_TASK DESCRIPTION_
Could you reproduce the lines below from the one with "F5W beside target I61." through the one with "Predicted starting complex, target"? Keep both ends and add nothing.

_EXERCISE DATA_
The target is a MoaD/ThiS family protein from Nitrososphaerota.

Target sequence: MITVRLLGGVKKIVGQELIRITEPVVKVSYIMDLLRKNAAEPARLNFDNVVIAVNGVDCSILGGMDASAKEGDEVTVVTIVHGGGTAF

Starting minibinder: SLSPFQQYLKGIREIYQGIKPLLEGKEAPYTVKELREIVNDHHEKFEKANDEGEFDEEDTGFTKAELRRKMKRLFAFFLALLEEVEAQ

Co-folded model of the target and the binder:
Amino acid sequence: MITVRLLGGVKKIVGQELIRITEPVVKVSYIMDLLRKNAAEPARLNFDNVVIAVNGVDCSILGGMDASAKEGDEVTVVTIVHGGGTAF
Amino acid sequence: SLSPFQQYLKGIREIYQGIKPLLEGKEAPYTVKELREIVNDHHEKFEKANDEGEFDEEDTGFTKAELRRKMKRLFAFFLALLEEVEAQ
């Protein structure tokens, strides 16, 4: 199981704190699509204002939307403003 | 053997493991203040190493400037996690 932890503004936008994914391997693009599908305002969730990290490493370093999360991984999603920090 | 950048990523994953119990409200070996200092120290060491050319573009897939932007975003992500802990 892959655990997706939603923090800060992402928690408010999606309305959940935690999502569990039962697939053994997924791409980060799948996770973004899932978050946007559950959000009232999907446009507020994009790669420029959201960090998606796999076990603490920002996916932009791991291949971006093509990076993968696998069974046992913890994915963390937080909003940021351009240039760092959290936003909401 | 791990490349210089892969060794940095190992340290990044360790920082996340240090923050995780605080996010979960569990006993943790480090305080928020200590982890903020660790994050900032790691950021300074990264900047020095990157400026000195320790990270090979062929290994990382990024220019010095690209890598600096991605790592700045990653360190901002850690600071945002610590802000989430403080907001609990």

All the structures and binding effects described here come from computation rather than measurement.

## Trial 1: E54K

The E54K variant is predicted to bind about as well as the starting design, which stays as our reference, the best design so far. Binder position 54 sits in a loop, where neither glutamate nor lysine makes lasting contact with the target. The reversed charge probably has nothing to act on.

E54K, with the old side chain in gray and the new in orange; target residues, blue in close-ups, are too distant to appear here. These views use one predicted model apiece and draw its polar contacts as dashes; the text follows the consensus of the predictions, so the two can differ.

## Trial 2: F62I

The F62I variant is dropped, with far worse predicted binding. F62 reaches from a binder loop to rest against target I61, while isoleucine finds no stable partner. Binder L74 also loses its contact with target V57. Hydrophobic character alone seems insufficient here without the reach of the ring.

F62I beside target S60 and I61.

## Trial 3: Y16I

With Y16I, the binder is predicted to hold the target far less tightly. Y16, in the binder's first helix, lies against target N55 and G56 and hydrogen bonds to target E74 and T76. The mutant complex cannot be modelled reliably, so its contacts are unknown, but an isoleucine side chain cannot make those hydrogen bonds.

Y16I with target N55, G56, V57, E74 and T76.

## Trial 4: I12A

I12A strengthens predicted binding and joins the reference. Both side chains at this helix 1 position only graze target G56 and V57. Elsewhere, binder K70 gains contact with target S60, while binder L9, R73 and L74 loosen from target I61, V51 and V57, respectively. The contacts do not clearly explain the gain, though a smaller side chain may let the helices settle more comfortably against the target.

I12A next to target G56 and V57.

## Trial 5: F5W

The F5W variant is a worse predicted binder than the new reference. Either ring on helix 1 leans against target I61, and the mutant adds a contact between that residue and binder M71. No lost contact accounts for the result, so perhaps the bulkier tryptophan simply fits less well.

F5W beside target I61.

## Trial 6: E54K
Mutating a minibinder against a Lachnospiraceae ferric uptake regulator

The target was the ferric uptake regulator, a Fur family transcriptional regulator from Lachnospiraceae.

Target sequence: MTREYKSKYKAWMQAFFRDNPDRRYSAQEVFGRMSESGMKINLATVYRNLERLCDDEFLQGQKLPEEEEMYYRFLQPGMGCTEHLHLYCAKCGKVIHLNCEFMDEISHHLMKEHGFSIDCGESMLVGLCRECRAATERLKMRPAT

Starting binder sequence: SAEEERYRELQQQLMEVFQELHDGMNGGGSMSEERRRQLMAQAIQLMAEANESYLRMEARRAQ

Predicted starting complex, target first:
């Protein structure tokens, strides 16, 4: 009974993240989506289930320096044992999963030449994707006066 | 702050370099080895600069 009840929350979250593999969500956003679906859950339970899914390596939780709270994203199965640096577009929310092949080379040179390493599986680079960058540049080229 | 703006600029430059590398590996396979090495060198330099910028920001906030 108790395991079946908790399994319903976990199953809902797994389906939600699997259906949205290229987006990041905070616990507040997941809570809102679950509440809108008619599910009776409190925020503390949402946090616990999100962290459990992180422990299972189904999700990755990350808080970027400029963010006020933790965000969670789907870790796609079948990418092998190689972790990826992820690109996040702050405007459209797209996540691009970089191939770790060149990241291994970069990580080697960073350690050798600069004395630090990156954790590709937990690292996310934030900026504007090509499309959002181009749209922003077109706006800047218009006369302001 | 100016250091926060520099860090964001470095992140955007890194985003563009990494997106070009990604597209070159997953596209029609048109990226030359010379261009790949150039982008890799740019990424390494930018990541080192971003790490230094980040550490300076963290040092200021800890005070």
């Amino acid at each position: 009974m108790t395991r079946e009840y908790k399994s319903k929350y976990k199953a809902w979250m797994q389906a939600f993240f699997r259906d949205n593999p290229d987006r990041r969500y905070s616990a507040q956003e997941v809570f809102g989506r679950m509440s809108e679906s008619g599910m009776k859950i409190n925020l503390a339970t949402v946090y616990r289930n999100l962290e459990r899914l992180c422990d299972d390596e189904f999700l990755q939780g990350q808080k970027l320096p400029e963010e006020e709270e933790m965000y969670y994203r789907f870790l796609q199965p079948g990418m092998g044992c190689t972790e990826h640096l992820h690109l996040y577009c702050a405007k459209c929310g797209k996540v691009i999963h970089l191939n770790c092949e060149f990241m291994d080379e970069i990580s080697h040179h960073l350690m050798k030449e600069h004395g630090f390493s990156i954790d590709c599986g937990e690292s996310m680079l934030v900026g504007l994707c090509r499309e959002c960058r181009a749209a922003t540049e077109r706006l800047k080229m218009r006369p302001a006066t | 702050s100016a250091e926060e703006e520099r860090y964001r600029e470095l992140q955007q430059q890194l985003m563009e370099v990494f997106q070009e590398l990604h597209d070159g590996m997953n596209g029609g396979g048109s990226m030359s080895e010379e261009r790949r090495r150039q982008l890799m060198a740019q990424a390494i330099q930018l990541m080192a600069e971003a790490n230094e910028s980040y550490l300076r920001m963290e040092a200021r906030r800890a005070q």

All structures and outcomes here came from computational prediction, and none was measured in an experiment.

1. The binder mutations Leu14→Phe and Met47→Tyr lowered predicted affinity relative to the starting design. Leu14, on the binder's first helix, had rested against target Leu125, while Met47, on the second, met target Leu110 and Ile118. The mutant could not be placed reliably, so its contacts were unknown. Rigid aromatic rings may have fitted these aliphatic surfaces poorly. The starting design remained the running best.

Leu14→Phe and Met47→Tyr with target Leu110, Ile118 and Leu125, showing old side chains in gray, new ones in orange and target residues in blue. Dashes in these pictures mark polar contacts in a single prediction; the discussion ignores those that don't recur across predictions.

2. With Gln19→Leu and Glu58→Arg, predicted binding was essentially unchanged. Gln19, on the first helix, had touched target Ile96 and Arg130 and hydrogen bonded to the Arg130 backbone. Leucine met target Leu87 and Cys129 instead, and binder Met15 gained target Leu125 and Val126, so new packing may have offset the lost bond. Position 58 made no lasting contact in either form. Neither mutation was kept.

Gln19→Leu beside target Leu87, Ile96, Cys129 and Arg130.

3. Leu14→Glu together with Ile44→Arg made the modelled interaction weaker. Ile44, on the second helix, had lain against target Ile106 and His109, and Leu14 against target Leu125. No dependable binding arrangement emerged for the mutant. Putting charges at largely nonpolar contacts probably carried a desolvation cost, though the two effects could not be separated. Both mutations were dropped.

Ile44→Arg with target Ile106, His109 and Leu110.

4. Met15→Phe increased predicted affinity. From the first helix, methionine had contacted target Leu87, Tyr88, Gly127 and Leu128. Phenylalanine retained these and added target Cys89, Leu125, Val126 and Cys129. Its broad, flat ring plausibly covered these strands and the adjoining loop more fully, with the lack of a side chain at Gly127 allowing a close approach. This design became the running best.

_RESULT_
F5W beside target I61.

## Trial 6: E54K
Mutating a minibinder against a Lachnospiraceae ferric uptake regulator

The target was the ferric uptake regulator, a Fur family transcriptional regulator from Lachnospiraceae.

Target sequence: MTREYKSKYKAWMQAFFRDNPDRRYSAQEVFGRMSESGMKINLATVYRNLERLCDDEFLQGQKLPEEEEMYYRFLQPGMGCTEHLHLYCAKCGKVIHLNCEFMDEISHHLMKEHGFSIDCGESMLVGLCRECRAATERLKMRPAT

Starting binder sequence: SAEEERYRELQQQLMEVFQELHDGMNGGGSMSEERRRQLMAQAIQLMAEANESYLRMEARRAQ

Predicted starting complex, target first:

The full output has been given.